(THE TASK): Below are entries; output exactly the lines from the one with "## Heavy A100G, light L32I" to the one with "Do these mutations improve complementarity?", both included, and nothing else.

#### RECORDS FOR THE EXERCISE

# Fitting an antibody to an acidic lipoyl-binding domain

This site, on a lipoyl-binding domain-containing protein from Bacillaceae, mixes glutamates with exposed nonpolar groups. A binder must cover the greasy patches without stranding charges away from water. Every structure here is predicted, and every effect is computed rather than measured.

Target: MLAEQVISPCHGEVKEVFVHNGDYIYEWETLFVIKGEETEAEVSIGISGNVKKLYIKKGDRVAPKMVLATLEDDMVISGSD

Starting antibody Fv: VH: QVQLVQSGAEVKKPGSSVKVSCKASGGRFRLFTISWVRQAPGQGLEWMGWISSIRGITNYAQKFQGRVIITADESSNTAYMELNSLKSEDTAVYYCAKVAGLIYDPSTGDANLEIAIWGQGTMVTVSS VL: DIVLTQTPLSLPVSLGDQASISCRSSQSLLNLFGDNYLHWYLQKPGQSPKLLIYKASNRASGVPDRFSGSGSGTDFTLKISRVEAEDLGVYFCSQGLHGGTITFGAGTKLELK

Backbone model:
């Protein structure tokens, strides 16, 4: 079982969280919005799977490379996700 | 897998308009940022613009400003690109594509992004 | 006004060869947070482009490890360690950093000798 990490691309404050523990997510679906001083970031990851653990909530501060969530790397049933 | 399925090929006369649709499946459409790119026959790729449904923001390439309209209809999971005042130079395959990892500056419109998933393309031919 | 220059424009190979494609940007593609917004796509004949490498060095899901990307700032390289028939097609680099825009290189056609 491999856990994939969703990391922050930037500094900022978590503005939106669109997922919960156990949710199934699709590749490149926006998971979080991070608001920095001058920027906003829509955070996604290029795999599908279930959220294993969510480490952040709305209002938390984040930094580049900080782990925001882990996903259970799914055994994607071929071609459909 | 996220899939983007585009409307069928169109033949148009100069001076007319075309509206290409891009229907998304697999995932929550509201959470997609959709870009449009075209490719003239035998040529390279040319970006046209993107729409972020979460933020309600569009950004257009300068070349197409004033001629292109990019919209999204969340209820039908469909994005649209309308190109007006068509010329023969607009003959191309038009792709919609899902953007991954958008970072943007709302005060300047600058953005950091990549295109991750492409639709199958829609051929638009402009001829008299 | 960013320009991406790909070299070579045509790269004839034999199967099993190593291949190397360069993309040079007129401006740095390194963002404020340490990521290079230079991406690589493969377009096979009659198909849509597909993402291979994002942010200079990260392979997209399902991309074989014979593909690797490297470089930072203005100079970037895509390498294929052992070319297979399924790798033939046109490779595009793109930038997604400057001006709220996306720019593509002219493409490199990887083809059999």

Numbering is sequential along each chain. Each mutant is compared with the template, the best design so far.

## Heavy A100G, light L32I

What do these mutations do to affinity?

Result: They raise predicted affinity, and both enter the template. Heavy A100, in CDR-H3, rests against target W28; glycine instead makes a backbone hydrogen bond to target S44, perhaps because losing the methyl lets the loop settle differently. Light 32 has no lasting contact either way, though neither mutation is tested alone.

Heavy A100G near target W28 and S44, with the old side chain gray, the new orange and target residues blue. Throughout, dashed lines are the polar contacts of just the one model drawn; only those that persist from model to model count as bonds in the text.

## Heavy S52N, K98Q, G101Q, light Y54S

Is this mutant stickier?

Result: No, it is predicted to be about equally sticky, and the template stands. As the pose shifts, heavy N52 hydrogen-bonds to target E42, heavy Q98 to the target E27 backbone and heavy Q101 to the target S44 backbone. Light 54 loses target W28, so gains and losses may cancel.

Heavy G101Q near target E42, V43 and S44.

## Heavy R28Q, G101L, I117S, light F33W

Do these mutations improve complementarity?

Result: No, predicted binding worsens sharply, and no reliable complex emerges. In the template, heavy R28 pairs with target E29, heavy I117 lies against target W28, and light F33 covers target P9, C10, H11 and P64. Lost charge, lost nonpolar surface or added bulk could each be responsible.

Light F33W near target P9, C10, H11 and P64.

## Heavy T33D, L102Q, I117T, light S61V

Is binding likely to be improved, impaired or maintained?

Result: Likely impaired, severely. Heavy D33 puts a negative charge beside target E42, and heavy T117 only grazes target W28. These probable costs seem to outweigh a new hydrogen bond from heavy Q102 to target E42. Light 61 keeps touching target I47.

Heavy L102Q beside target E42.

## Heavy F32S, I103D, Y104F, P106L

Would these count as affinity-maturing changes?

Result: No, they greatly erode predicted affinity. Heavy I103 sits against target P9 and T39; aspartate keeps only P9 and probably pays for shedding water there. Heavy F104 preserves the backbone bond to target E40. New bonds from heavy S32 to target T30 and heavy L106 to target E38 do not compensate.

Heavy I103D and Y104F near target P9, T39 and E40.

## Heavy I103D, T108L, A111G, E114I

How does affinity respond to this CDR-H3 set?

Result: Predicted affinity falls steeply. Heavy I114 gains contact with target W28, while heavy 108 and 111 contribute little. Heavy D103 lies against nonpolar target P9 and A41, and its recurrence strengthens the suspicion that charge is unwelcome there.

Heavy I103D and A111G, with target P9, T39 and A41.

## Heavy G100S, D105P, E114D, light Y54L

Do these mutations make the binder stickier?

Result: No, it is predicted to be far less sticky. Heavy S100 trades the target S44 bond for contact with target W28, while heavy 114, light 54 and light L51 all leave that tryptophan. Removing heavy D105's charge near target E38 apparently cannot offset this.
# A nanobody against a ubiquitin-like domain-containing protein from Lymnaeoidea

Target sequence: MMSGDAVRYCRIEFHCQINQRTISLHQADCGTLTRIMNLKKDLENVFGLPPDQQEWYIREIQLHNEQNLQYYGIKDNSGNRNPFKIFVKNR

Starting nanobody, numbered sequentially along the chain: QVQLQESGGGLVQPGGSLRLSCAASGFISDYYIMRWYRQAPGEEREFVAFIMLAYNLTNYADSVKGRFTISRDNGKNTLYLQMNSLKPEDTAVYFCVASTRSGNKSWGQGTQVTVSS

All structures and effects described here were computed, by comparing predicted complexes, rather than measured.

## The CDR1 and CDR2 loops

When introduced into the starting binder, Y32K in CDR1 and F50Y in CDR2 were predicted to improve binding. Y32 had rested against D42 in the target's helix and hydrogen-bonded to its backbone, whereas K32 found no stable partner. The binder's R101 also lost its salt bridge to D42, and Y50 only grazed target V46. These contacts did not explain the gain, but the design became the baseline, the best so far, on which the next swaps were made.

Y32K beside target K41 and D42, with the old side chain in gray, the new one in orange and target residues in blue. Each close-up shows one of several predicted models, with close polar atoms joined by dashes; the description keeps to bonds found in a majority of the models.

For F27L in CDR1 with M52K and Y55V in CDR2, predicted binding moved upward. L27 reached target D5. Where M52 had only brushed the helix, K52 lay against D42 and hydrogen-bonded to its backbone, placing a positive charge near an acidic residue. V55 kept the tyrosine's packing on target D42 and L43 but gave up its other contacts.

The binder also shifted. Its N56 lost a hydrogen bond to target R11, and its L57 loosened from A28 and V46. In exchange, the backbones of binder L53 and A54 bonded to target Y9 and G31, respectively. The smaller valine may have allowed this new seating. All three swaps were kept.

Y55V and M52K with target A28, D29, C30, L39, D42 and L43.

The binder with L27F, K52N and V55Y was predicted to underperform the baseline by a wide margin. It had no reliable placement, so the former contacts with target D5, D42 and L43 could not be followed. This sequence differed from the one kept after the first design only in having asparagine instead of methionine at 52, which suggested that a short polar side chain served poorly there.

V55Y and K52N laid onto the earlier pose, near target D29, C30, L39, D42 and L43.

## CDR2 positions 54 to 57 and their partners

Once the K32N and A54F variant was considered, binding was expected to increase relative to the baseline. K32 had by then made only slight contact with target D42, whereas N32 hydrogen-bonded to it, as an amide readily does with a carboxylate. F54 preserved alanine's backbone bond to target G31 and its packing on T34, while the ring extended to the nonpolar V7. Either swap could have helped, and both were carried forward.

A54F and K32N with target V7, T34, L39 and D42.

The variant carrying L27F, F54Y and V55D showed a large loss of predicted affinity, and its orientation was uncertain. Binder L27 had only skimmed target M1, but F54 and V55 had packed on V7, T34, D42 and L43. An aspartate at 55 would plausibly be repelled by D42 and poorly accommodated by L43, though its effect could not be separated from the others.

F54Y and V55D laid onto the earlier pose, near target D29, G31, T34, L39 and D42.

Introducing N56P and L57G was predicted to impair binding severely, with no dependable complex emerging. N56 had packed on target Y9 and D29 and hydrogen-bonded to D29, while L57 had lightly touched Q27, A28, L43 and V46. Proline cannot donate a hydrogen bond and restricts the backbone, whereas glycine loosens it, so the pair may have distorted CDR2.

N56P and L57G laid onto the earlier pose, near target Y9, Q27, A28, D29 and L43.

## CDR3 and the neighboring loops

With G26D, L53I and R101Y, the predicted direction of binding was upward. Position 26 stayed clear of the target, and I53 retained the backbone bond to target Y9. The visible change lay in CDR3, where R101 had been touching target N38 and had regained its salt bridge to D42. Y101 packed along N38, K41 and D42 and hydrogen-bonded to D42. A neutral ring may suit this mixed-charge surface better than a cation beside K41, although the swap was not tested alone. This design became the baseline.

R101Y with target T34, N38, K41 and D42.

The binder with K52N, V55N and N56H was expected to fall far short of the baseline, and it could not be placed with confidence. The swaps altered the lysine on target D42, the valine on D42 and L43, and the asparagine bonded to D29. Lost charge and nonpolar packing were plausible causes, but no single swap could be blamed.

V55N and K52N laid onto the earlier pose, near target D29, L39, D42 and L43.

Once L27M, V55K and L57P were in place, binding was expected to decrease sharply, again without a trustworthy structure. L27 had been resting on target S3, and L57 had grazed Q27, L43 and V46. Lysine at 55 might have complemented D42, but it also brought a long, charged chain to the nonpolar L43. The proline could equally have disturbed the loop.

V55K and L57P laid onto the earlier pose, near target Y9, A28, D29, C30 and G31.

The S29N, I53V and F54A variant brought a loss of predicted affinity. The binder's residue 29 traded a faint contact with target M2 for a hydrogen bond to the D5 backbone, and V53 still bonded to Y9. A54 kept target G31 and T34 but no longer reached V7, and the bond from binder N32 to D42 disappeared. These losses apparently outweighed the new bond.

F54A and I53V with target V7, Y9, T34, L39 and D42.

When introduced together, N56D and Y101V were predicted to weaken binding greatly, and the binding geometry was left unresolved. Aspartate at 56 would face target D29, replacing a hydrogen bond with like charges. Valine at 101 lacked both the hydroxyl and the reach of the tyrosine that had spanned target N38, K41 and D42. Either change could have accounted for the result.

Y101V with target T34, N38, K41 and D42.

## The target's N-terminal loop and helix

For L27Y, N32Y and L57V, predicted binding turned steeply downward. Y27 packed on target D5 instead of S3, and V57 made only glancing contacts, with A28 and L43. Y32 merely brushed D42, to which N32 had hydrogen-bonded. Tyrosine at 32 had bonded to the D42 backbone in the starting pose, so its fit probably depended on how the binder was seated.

########

(SOLUTION):
## Heavy A100G, light L32I

What do these mutations do to affinity?

Result: They raise predicted affinity, and both enter the template. Heavy A100, in CDR-H3, rests against target W28; glycine instead makes a backbone hydrogen bond to target S44, perhaps because losing the methyl lets the loop settle differently. Light 32 has no lasting contact either way, though neither mutation is tested alone.

Heavy A100G near target W28 and S44, with the old side chain gray, the new orange and target residues blue. Throughout, dashed lines are the polar contacts of just the one model drawn; only those that persist from model to model count as bonds in the text.

## Heavy S52N, K98Q, G101Q, light Y54S

Is this mutant stickier?

Result: No, it is predicted to be about equally sticky, and the template stands. As the pose shifts, heavy N52 hydrogen-bonds to target E42, heavy Q98 to the target E27 backbone and heavy Q101 to the target S44 backbone. Light 54 loses target W28, so gains and losses may cancel.

Heavy G101Q near target E42, V43 and S44.

## Heavy R28Q, G101L, I117S, light F33W

Do these mutations improve complementarity?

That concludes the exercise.